# ACTIVITY
Report back every line in the data that includes the string "MSDFEKLLAQSAAAFQVLAQEKMRQRKKGKKIKAASIRQNEDGDIEFKAKLSDGSFILIKRPSIH".

# INFORMATION GIVEN
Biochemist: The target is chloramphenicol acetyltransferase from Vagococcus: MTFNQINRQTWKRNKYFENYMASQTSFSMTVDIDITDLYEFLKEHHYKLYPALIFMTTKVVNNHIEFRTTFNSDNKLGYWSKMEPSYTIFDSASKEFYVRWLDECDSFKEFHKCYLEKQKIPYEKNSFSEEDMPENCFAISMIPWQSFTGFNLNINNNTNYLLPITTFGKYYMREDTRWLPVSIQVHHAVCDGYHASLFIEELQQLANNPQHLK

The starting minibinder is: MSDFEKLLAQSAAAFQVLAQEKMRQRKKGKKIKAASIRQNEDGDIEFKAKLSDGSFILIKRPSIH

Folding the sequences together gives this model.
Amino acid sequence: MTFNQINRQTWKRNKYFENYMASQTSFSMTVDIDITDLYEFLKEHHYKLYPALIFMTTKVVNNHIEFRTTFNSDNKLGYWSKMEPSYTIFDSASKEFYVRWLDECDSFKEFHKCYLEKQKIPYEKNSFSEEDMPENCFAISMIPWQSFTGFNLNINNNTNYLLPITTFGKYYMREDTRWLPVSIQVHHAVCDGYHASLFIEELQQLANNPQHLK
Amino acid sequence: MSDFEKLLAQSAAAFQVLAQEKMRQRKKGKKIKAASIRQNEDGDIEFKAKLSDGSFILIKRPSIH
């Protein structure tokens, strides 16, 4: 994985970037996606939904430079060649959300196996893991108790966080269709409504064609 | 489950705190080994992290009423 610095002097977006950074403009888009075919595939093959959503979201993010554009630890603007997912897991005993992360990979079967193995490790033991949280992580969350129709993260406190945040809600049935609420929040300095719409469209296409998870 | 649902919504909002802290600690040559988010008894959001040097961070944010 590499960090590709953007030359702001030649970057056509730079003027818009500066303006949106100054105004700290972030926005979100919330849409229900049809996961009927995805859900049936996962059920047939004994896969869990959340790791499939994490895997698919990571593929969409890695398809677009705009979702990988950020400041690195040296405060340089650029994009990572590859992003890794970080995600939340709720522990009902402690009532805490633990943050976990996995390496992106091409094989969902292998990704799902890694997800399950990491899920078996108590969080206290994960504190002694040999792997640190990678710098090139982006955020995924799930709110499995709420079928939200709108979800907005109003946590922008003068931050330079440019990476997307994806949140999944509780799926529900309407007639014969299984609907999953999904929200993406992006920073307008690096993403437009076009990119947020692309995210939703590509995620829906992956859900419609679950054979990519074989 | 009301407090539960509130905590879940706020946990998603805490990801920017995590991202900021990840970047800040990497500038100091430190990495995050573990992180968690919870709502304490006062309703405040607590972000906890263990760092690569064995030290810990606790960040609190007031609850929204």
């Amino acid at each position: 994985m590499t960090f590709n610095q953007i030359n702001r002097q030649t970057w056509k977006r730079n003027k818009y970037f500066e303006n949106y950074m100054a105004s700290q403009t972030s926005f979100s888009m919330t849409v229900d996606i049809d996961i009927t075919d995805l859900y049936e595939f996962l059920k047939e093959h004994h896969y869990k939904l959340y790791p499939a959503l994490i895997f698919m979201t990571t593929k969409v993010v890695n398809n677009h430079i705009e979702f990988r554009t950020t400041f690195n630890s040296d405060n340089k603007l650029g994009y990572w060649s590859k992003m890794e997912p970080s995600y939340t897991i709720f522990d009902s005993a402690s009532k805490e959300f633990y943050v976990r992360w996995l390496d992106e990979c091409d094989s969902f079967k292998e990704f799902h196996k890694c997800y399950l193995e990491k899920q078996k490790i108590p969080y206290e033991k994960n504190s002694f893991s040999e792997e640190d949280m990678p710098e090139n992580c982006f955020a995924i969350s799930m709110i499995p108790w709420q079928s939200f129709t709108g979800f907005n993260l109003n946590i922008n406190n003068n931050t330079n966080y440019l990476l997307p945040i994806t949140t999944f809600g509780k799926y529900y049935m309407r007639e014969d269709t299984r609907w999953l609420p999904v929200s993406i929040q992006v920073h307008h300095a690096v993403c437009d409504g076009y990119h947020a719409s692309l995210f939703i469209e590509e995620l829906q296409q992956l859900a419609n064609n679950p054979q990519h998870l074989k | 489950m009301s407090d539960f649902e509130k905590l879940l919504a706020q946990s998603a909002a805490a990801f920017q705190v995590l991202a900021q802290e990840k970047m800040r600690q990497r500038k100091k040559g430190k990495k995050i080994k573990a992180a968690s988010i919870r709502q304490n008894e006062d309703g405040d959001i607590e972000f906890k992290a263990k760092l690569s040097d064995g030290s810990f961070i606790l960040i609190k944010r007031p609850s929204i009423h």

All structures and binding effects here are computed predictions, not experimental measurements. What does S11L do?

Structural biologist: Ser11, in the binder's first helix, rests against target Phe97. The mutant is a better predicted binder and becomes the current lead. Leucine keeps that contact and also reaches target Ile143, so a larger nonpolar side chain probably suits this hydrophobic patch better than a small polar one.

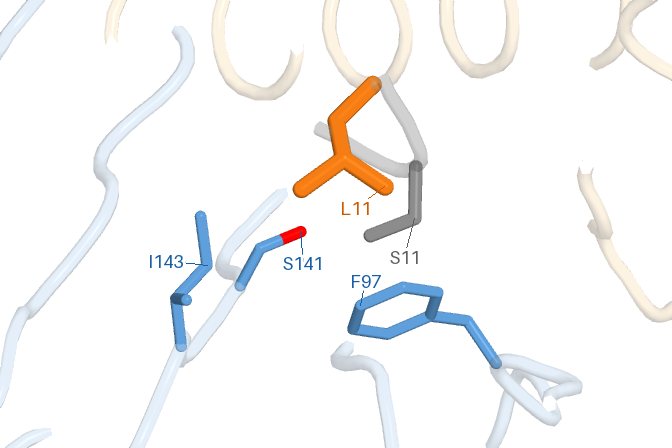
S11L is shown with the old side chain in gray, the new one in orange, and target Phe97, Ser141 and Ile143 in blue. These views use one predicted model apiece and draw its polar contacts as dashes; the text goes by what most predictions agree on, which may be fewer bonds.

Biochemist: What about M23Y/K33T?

# COMPLETED TASK
The starting minibinder is: MSDFEKLLAQSAAAFQVLAQEKMRQRKKGKKIKAASIRQNEDGDIEFKAKLSDGSFILIKRPSIH
Amino acid sequence: MSDFEKLLAQSAAAFQVLAQEKMRQRKKGKKIKAASIRQNEDGDIEFKAKLSDGSFILIKRPSIH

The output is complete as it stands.